TOP FIVE REASONS ADULTS AND INFANTS ARE SENT TO THE ED BY A TRIAGE NURSE
Nurse triage call center research has found the following to be the top five reasons adults are referred to the ED:
- Chest pain
- Abdominal pain (female)
- Back pain
- Breathing difficulty
- Postoperative complications
The top five reasons infants are sent to the ED include:
- Cough
- Fever
- Vomiting with diarrhea
- Wheezing
- Head injury
(Raheja, 2016)
Cognitive Biases
Being aware of and avoiding one’s cognitive biases is another important aspect to effective decision-making. Common cognitive biases include:
- Confirmation bias, or selective search for evidence. Tending to gather facts that support certain conclusions while disregarding other facts that support different conclusions
- Premature termination of search for evidence. Accepting the first alternative that looks like it might work (i.e., jumping to a conclusion)
- Recency. Placing more attention on more recent information and either ignoring or forgetting more distant information
- Selective perception. Actively screening out information that one does not think is important (e.g., stereotyping of patient or symptoms)
- Inertia. Being unwilling to change old thought patterns in the face of new circumstances
- Wishful thinking or optimism bias. Wanting to see things in a positive light, which can distort one’s perception and thinking (over-reassurance)
- Anchoring and adjustment. Allowing initial information to shape and unduly influence one’s view of subsequent information (closed-mindedness)
- Source credibility bias. Rejecting something if one has a bias against the person or group to which the person belongs; accepting something if one likes the person (prejudice)

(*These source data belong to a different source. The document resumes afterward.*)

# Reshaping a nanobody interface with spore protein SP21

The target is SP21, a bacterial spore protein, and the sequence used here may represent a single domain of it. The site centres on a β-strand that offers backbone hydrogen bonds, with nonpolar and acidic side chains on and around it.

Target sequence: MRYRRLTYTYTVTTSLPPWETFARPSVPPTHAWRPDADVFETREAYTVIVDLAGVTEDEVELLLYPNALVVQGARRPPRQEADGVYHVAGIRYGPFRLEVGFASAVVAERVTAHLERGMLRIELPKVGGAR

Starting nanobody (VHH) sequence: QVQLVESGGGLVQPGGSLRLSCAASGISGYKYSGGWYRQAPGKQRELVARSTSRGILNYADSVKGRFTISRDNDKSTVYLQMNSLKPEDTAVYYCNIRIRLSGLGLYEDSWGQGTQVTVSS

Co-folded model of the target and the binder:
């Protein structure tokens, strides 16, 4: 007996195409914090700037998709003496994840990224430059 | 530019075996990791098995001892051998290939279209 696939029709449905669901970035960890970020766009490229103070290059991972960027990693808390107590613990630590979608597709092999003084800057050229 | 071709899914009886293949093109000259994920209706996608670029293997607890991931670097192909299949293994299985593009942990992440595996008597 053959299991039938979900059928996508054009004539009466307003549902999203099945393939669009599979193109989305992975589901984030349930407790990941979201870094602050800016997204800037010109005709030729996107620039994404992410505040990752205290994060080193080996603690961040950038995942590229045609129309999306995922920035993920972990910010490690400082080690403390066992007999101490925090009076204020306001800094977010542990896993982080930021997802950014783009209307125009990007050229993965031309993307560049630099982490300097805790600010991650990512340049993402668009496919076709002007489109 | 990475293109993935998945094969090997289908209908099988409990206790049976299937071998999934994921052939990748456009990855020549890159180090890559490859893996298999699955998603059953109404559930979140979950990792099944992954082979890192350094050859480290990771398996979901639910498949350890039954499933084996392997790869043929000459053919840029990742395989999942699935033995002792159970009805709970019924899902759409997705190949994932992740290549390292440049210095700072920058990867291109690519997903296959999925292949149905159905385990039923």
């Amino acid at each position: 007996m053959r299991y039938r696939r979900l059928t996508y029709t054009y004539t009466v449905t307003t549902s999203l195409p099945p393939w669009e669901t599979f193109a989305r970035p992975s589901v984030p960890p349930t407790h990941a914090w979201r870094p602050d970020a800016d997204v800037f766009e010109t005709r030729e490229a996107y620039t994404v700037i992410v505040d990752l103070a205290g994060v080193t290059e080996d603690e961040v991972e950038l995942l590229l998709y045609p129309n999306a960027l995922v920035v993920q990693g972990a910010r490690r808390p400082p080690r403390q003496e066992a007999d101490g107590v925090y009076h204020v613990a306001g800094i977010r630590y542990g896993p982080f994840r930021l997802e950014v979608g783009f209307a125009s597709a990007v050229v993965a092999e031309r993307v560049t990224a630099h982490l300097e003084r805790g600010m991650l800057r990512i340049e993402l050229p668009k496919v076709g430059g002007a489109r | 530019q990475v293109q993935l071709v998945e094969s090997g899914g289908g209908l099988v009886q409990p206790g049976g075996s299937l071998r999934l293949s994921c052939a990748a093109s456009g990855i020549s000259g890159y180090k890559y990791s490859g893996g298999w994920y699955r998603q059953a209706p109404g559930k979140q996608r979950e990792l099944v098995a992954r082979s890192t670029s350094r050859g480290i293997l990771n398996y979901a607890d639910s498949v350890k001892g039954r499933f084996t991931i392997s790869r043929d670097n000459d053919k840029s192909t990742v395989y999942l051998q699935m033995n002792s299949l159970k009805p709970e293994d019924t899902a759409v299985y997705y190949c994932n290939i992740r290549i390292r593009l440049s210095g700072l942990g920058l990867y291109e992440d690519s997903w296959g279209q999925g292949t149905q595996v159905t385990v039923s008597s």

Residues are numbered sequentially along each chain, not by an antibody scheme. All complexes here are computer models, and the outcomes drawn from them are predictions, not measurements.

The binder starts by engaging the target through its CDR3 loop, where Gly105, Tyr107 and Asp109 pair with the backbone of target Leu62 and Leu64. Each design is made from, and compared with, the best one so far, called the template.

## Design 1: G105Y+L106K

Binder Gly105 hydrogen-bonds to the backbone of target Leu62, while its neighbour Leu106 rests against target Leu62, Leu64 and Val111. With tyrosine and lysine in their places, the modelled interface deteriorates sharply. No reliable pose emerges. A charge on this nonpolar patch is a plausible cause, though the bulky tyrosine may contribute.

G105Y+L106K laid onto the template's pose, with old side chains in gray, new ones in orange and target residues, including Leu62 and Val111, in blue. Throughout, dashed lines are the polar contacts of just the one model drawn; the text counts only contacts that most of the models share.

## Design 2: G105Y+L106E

(Adapted from Plous, 1993)
AVOIDING STEREOTYPING
Stereotyping of patients and problems is a common pitfall in telephone triage. Nurses can avoid stereotyping both patients and symptom patterns by careful and sensitive assessment and by using screening or “rule-out” questions. For instance, it is easy to stereotype a patient by age or gender. For example, with a teenage girl who complains of abdominal pain, exploring recent unprotected sexual activity and possible pregnancy should be a standard rule-out question.
CASE
The telenurse received a call from a mother regarding her 25-year-old daughter, who was complaining of severe chest pain. When the clinician advised the mother to bring her daughter to the emergency department immediately, the mother stated she needed an ambulance instead. Aware of the need to avoid stereotyping, the nurse called the paramedics even though she “knew” it was not a life-threatening cardiac symptom because of the patient’s age. The diagnosis at the ED was, in fact, myocardial infarct.
Discussion
Stereotyping a patient, optimism bias, and second-guessing patients are all dangerous practices, especially in an emergency. Nurses have been faulted for “you’re not sick until I say you are” syndrome. When a caller says it is an emergency, the burden of proof is not on the caller (Clawson & Democoeur, 2020). This clinician correctly heeded the patient’s distress even though she wanted to minimize the symptoms.